The UF College of Medicine's mobile clinic visits local migrant workers in April

As the morning dew begins to dry on the endless rows of blueberry bushes, the UF College of Medicine Mobile Outreach Clinic parks beside two tall metal silos at a Windsor farm.

In the early morning hours, the migrant workers begin trickling in to see Ginny Bruzzese, the mobile clinic’s coordinator and nurse.

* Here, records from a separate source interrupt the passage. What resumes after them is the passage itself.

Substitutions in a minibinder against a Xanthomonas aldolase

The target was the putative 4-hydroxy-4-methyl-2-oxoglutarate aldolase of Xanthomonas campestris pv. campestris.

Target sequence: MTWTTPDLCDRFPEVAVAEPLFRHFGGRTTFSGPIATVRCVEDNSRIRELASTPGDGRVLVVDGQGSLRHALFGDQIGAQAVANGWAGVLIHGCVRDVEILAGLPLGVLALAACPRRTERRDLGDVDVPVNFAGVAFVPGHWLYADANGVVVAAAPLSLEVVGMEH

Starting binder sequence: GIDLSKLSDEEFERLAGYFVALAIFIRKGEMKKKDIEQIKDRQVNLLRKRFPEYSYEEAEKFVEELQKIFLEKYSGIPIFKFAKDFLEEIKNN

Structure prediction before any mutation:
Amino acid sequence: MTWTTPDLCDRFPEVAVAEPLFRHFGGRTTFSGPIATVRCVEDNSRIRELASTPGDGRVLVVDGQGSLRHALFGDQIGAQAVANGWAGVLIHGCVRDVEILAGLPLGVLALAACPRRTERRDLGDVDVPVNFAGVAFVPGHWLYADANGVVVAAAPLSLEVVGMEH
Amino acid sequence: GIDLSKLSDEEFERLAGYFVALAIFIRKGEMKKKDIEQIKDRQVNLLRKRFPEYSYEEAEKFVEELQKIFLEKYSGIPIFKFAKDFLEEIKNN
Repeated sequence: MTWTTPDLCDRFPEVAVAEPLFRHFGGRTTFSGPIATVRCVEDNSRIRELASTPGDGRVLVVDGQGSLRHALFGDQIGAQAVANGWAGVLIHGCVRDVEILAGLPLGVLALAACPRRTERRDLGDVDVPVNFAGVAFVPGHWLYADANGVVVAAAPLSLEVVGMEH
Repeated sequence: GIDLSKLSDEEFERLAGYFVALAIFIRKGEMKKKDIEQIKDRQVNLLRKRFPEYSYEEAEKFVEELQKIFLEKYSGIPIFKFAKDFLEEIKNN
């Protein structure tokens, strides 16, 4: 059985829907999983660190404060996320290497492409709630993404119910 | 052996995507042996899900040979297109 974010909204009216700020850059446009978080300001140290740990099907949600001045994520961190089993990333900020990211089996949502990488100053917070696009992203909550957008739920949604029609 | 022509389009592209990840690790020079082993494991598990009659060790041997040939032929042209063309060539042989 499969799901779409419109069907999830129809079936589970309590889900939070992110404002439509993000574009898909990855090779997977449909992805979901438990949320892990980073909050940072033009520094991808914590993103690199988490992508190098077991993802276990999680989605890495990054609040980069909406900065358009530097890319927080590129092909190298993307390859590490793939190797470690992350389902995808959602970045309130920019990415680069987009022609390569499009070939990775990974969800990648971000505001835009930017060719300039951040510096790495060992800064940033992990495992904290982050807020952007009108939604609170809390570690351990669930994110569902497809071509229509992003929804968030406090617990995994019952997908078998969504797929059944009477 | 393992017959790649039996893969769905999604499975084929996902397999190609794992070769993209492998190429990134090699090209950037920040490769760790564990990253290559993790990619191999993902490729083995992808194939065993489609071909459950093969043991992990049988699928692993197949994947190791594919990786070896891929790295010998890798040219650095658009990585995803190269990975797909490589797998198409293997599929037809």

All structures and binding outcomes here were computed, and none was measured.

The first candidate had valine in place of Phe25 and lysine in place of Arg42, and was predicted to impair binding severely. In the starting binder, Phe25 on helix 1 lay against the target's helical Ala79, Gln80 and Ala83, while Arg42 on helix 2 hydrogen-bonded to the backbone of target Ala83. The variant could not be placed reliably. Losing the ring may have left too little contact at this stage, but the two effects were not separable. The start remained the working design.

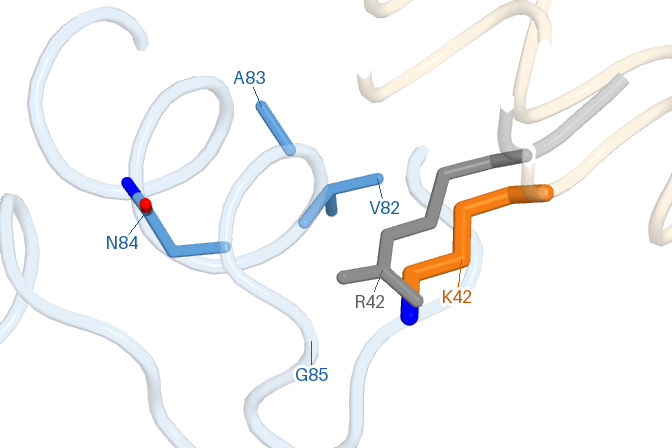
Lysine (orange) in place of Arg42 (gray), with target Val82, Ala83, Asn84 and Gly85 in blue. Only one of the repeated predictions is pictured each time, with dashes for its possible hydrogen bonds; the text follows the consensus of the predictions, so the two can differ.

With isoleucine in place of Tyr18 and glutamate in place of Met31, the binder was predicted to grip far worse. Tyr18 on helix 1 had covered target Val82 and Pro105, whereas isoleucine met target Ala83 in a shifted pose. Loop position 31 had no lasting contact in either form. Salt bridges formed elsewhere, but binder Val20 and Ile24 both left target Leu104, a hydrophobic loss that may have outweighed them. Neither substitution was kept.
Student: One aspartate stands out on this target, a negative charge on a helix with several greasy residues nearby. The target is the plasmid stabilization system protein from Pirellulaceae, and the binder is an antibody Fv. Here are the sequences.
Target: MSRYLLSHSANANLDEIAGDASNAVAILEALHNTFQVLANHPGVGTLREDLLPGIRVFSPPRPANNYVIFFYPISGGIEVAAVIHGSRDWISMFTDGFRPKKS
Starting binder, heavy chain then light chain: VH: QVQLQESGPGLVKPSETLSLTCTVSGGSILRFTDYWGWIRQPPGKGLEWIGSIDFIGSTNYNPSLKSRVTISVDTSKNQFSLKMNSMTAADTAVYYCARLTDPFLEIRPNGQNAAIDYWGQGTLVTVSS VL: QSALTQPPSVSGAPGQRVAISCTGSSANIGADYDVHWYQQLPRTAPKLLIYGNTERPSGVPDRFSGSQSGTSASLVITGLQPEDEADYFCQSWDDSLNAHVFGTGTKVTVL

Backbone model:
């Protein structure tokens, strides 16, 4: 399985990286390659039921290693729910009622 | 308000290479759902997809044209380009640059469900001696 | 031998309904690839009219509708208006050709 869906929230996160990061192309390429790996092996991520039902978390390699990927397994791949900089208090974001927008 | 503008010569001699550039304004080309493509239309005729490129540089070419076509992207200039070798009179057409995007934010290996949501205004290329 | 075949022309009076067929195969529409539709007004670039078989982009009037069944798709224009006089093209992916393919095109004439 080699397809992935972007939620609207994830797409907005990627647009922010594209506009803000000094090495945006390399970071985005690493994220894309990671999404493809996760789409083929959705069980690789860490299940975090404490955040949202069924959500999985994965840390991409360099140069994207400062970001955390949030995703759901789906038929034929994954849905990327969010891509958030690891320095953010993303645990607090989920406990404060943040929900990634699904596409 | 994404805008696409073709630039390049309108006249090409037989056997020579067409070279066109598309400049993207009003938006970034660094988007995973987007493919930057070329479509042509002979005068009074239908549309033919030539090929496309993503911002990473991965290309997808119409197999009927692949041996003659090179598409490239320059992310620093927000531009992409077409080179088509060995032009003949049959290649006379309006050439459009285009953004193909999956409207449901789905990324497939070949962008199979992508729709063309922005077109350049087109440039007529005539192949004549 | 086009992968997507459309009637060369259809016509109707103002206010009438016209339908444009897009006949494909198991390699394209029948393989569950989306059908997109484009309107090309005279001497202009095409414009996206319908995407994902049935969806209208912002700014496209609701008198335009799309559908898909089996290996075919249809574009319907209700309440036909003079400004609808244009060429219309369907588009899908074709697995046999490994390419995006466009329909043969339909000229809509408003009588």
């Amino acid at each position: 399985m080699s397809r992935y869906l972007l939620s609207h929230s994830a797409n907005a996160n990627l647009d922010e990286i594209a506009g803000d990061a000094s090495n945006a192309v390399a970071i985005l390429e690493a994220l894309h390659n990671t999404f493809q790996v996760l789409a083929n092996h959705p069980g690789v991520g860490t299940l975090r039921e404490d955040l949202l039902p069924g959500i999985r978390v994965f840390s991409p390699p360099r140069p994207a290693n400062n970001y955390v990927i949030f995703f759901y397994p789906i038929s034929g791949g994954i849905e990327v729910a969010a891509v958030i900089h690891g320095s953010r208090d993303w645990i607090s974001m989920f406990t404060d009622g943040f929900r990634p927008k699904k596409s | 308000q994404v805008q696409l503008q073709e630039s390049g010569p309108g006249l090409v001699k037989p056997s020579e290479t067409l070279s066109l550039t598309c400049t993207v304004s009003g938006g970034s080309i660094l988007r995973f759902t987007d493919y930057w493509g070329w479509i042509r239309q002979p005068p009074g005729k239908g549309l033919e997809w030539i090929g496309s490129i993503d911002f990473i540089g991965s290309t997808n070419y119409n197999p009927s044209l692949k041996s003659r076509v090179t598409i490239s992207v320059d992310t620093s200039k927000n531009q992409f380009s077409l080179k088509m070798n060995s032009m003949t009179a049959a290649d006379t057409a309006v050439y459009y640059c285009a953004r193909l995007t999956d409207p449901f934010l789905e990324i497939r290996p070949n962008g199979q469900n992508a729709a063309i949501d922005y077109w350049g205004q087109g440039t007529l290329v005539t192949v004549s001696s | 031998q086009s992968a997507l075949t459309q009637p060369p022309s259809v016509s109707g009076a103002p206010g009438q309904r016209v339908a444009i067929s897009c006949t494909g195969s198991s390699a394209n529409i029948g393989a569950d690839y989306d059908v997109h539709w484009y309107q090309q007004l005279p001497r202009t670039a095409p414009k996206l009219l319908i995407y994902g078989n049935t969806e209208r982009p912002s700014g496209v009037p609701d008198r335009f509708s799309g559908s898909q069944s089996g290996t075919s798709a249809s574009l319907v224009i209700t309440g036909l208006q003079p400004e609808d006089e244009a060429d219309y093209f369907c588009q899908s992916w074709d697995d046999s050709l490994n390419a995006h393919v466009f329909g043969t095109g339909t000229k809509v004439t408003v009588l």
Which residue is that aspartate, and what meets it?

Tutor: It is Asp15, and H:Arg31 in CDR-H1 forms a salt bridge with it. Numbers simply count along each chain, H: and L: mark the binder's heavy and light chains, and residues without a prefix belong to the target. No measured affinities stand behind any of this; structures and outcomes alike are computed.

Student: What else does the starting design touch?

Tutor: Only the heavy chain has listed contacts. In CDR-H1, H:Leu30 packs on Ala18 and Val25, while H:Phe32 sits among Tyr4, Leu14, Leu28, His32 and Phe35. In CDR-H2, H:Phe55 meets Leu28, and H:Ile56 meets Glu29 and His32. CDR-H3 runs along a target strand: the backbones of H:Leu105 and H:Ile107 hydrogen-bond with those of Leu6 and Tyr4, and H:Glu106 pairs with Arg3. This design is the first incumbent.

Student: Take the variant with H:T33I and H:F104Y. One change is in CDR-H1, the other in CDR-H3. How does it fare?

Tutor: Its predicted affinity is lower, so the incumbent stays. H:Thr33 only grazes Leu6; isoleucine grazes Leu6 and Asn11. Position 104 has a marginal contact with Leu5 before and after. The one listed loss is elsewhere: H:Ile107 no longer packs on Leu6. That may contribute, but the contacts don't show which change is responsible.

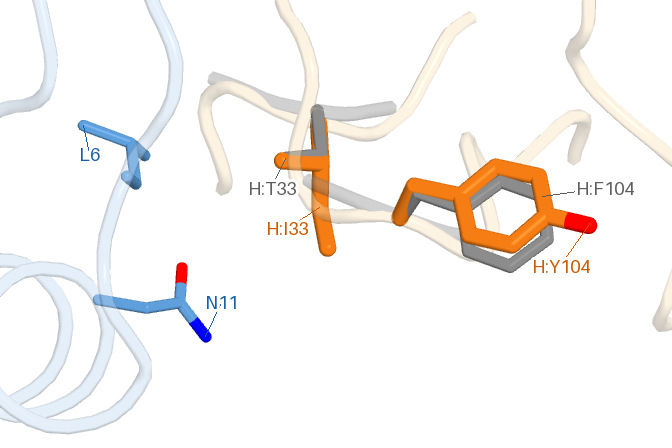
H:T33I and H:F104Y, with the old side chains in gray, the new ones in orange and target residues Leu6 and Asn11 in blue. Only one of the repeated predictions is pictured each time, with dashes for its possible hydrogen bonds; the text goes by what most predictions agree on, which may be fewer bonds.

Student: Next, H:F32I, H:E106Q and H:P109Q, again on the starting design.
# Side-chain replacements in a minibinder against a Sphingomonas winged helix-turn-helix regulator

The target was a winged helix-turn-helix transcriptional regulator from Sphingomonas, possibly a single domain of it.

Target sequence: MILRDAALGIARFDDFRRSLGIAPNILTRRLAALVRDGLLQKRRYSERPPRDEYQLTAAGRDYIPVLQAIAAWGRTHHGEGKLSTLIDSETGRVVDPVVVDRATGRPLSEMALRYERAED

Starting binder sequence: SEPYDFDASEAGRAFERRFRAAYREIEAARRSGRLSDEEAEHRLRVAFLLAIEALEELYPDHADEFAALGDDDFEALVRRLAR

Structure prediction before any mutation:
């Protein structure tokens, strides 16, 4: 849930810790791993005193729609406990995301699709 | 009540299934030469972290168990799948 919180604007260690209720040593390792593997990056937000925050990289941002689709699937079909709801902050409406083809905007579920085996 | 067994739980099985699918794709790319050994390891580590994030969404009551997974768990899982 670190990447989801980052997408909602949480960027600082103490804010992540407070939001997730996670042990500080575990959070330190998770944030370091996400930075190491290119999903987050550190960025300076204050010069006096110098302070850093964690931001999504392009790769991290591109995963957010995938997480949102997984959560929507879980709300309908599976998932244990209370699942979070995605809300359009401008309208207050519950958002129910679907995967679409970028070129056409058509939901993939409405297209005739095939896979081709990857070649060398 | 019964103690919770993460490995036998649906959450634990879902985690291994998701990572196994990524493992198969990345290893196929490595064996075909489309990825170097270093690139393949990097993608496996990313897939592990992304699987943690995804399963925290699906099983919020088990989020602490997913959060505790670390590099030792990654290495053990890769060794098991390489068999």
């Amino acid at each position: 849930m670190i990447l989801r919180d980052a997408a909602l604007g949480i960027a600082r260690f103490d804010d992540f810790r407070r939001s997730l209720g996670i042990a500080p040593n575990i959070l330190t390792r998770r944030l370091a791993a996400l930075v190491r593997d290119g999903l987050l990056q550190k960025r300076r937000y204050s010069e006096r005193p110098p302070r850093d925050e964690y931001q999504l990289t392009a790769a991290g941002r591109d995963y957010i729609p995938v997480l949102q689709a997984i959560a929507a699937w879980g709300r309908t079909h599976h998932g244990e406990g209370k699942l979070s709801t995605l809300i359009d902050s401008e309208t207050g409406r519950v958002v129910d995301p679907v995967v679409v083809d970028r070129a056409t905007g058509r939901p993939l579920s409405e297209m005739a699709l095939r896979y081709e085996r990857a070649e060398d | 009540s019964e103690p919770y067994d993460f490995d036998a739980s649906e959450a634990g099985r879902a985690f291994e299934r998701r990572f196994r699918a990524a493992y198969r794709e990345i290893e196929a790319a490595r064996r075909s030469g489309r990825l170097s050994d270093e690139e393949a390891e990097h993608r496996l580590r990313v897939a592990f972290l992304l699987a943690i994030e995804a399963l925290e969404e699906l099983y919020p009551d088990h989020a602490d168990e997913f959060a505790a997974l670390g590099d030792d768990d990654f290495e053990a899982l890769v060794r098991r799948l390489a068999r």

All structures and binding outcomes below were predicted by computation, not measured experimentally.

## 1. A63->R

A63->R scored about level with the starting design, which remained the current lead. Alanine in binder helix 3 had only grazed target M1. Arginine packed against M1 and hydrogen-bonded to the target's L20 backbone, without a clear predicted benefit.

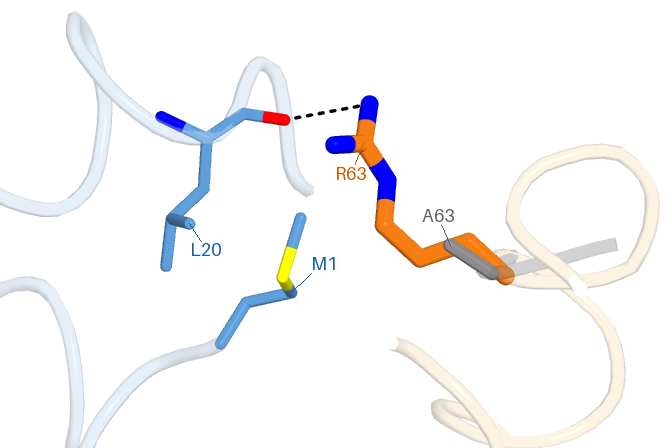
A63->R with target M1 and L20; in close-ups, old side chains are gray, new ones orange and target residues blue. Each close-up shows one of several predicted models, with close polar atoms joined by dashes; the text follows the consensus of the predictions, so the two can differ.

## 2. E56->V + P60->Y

The UF College of Medicine Mobile Outreach Clinic parks next to two silos at a Windsor blueberry farm. The clinic visited several Alachua County farms, motels and restaurants during the month of April, offering a variety of health care services to migrant workers and their families. Photo by Maria Belen Farias

The day’s patients include a chubby-cheeked, dark-eyed toddler in need of check-up and iron drops for anemia; a middle-aged woman with high blood pressure and a young man requesting a tetanus shot. Then, there’s the young mother who needs treatment for an infection; a couple of men with vision problems and a man recovering from pneumonia with lingering respiratory problems.

Coordinating with clinic driver and translator Jorge Herrara, Bruzzese asks patients questions as she checks their blood pressure. Despite the tight quarters in the retrofitted school bus and a hectic flurry of patients, she smiles and says, “I have the best job in the world.”

This is the second year the College of Medicine has used the mobile clinic to reach the migrant population, said Nancy Hardt, M.D., director of health disparities and service learning programs, who oversees the mobile clinic. This spring, the number of migrant health clinics held at farms, motels and restaurants around Alachua County doubled compared to last year. Bruzzeze estimated about 500 patients were served at six clinics this year

Pedro, 11 months, sits on his mother’s lap, beside his sister Angelica, 23 months. The children both received check-ups at the University of Florida College of Medicine Mobile Outreach Clinic. Photo by Maria Belen Farias

For UF medical students, April means finals, rotations and graduation, but for migrant workers it means blueberry picking season in north central Florida. Mostly from Mexico, the workers and their families spend a few weeks working in hot and dusty fields in Alachua County, before moving onto the next place with a crop to pick.

The migrant health visits are added to the mobile clinic’s regular schedule of visits around the county to serve local residents in need, offering everything from health screenings, family planning services, primary care for adults and children and referrals for specialists and dental care. Services are free or on a sliding fee scale.

The mobile clinic was launched in January 2010, but prior to that, College of Medicine volunteers still cared for the migrant population, said Hardt.

“We just drove there (to the fields) and did it out of the back of a pickup truck,” she said.

Despite her busy schedule, Karina Reyner, a third-year medical student, volunteered at the April 26 migrant health mobile clinic visit to El Molino Restaurant in Waldo. She assisted a physician and nurse in attending to nearly 50 patients at the three-hour evening clinic and treated everything from strep throat to ear infections.

“It was an excellent experience,” she said. “You get to see a lot of different medical presentations and really make a difference … it’s very rewarding.”

The experience gave her a chance to practice both her medical and Spanish language skills and work with a local population in need. Reyner said she plans to volunteer again next spring and spread the word to get other medical students involved.

Mobile clinic nurse Ginny Bruzzese hands a lollipop to Jesus, 14 months, following his check-up, while the clinic’s Spanish translator and driver Jorge Herrara and county health department nurse practitioner Lynne Webster look on. Photo by Maria Belen Farias

Grant Jester, a first-year medical student, volunteered for the migrant health clinic held April 20 at a local motel. Approximately 30 patients stopped by, and he had a chance to improve his Spanish while talking to patients and taking down medical histories. Working with more senior medical students, he also was able to hone his primary care skills.

“It definitely motivated me to want to do more,” he said.

Like Reyner, Jester said it opened his eyes to the huge need that exists locally.

“I think the students really enjoy it—for one thing, the patients are extremely grateful and it just reinforces all the reasons why they chose medicine in the first place,” said Hardt. “It’s (also) a chance to get outside and put some of what they are learning to very good use.”